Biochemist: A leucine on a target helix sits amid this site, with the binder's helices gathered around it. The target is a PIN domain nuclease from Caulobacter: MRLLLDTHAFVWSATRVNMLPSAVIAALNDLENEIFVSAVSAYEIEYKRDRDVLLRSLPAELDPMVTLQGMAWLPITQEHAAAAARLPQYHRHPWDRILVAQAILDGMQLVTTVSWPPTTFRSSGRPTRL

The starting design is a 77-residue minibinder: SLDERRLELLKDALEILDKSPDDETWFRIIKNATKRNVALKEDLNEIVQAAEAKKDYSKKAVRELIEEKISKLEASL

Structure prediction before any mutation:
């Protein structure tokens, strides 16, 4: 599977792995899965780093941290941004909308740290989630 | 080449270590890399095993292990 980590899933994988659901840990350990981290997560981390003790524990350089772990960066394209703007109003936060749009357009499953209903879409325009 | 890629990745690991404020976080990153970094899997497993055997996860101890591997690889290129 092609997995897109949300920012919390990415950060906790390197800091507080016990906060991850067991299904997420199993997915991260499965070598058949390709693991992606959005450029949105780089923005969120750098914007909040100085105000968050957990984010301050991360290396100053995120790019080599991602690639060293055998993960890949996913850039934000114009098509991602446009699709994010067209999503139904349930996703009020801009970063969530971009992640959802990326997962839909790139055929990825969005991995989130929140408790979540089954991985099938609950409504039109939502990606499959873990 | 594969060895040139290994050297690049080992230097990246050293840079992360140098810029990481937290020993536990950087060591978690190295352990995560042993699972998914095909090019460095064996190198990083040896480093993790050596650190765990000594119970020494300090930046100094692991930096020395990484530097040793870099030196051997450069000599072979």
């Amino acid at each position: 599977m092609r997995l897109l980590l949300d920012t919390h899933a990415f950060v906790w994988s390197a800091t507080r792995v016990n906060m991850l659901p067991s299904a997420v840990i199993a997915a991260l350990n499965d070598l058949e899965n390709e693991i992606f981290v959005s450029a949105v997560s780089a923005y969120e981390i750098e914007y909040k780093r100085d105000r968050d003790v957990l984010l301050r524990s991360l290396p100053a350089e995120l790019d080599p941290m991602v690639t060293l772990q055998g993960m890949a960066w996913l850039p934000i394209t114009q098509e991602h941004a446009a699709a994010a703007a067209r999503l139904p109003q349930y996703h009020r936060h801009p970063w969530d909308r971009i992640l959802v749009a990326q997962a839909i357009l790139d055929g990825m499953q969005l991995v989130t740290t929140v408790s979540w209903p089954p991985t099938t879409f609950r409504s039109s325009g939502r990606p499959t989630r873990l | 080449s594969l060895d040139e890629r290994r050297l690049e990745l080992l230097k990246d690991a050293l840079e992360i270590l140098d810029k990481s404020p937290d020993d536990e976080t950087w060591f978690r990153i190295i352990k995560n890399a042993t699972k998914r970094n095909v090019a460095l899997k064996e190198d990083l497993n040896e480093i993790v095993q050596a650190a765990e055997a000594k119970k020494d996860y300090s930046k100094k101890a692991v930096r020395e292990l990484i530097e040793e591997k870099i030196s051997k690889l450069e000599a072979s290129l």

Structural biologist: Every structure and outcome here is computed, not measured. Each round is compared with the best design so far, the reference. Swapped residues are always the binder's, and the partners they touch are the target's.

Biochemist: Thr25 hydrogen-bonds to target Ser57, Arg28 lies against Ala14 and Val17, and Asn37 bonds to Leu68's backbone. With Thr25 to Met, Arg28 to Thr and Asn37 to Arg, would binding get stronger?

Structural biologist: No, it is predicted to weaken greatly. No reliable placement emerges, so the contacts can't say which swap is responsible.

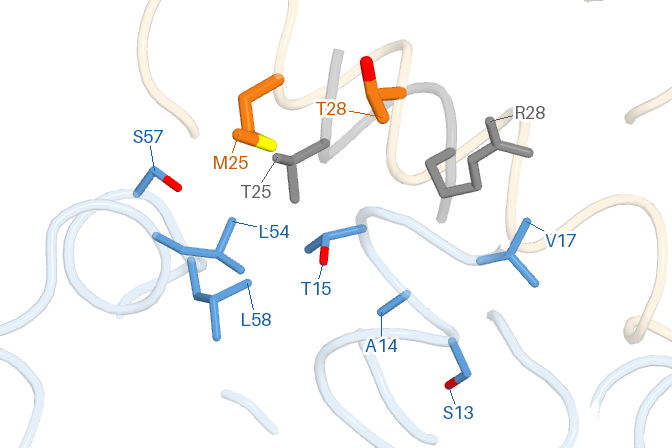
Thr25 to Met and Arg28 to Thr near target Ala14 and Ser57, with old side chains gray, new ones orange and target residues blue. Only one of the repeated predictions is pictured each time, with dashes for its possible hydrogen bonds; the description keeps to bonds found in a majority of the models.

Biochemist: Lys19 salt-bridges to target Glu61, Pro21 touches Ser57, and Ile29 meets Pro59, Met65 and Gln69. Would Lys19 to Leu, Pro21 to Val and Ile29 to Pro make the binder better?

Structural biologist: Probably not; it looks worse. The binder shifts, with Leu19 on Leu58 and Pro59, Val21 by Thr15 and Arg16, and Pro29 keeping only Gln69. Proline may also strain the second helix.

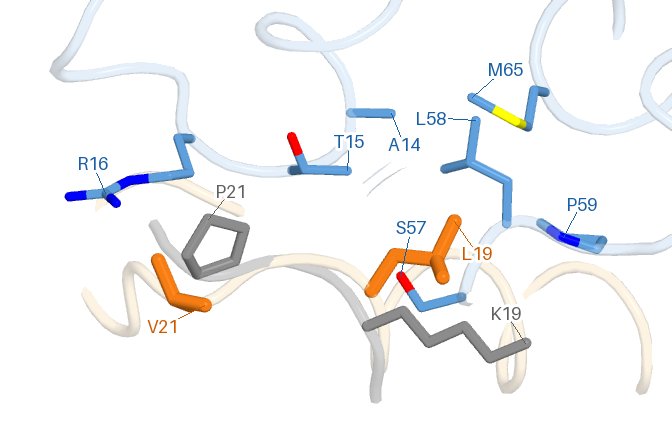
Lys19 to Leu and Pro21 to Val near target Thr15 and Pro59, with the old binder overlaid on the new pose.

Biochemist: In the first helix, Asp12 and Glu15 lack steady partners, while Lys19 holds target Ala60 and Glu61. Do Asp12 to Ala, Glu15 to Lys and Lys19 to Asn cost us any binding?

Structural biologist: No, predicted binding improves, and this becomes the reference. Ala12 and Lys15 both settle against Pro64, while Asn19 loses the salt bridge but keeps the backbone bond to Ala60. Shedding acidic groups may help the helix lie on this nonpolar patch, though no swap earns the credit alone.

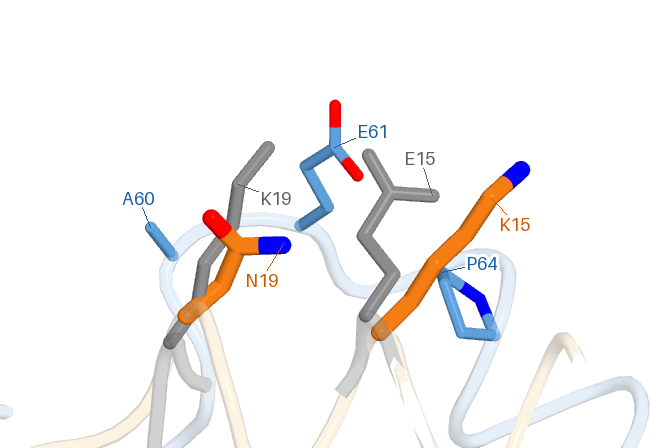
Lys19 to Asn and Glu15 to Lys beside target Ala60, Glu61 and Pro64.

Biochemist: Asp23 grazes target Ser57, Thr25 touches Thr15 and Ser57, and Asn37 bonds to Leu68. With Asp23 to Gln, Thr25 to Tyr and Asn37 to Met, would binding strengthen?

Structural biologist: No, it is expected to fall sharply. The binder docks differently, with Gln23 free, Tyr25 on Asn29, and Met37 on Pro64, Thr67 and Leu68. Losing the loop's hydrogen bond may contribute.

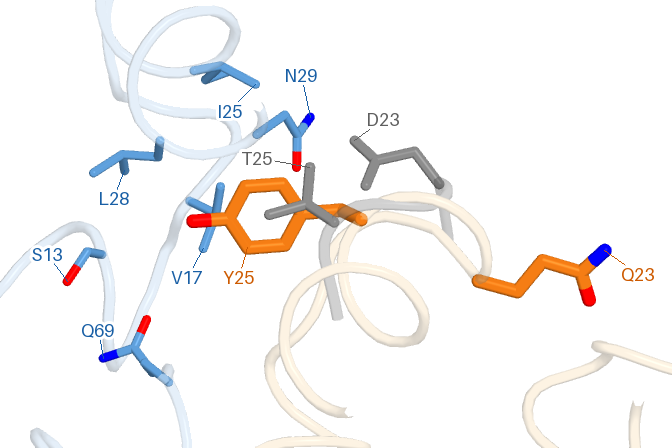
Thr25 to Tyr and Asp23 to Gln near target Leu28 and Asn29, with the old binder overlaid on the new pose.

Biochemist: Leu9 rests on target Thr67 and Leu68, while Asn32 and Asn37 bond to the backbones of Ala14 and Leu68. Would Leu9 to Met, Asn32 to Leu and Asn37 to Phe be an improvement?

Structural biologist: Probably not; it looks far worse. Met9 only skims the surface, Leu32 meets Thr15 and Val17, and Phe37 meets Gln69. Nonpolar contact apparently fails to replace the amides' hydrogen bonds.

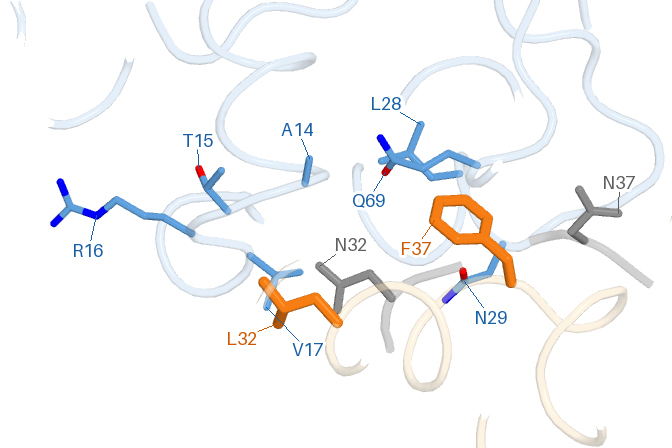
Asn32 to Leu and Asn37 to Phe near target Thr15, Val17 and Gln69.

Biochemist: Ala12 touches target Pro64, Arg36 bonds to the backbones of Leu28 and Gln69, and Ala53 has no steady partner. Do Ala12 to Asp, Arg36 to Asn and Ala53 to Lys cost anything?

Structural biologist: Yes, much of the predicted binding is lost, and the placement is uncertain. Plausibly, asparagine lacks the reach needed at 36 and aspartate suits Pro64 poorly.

|---|

Filter the listing above by the word "steady"; copy each line that passes.

▶ **TASK RESULT**
Biochemist: In the first helix, Asp12 and Glu15 lack steady partners, while Lys19 holds target Ala60 and Glu61. Do Asp12 to Ala, Glu15 to Lys and Lys19 to Asn cost us any binding?
Biochemist: Ala12 touches target Pro64, Arg36 bonds to the backbones of Leu28 and Gln69, and Ala53 has no steady partner. Do Ala12 to Asp, Arg36 to Asn and Ala53 to Lys cost anything?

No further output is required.